**Listed records:**
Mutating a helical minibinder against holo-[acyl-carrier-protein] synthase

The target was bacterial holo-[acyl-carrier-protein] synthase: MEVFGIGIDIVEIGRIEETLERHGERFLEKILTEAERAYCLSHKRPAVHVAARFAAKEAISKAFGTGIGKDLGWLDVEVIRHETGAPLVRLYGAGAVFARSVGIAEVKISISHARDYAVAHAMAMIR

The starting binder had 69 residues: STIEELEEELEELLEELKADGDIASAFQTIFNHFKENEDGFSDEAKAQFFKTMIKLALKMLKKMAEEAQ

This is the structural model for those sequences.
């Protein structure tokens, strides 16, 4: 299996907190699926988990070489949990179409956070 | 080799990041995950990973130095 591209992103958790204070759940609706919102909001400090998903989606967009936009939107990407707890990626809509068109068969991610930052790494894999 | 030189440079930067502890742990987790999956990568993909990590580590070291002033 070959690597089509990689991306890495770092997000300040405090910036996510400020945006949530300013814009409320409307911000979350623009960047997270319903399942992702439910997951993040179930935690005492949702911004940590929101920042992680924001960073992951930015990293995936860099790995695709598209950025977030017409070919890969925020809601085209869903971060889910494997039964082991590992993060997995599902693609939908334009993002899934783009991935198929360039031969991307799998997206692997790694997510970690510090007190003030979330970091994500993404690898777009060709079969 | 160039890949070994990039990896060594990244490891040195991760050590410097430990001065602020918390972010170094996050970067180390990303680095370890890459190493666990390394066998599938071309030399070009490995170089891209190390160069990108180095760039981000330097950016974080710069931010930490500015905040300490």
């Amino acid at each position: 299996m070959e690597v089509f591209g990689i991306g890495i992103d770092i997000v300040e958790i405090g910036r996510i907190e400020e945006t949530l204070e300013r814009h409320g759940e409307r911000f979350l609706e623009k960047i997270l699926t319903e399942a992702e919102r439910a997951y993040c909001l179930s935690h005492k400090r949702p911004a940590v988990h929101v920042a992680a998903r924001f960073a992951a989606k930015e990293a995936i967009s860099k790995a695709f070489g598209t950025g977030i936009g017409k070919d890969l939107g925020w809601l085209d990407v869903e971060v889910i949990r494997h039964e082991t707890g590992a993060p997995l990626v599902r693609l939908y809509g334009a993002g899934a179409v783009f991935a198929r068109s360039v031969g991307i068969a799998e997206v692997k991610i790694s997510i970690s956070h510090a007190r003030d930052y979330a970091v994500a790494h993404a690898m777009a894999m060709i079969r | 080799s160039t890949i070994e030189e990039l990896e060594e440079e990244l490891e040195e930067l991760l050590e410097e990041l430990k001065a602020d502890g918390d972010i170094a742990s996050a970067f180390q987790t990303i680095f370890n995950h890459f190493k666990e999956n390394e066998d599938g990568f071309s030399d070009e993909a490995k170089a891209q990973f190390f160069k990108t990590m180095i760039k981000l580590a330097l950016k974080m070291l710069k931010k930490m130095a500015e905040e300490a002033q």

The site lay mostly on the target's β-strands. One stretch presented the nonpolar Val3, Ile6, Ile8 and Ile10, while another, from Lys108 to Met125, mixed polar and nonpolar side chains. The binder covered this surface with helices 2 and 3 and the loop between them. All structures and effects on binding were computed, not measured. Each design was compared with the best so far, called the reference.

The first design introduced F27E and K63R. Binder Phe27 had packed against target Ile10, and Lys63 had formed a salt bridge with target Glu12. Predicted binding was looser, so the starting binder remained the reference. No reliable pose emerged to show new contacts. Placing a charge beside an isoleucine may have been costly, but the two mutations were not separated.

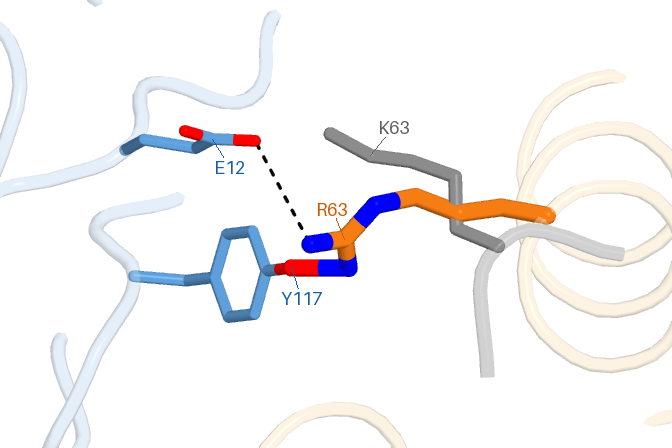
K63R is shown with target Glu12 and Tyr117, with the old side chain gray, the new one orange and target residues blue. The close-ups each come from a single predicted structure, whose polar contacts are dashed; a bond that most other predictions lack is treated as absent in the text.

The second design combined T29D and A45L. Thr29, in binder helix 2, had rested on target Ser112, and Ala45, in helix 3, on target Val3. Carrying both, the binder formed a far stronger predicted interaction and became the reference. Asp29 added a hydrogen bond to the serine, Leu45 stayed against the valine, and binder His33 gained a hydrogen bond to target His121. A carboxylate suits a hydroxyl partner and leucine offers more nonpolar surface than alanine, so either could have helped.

**Work to complete:** Where the word "carrier" appears in a line of the entries, copy that line.

**Answer to this problem:**
Mutating a helical minibinder against holo-[acyl-carrier-protein] synthase
The target was bacterial holo-[acyl-carrier-protein] synthase: MEVFGIGIDIVEIGRIEETLERHGERFLEKILTEAERAYCLSHKRPAVHVAARFAAKEAISKAFGTGIGKDLGWLDVEVIRHETGAPLVRLYGAGAVFARSVGIAEVKISISHARDYAVAHAMAMIR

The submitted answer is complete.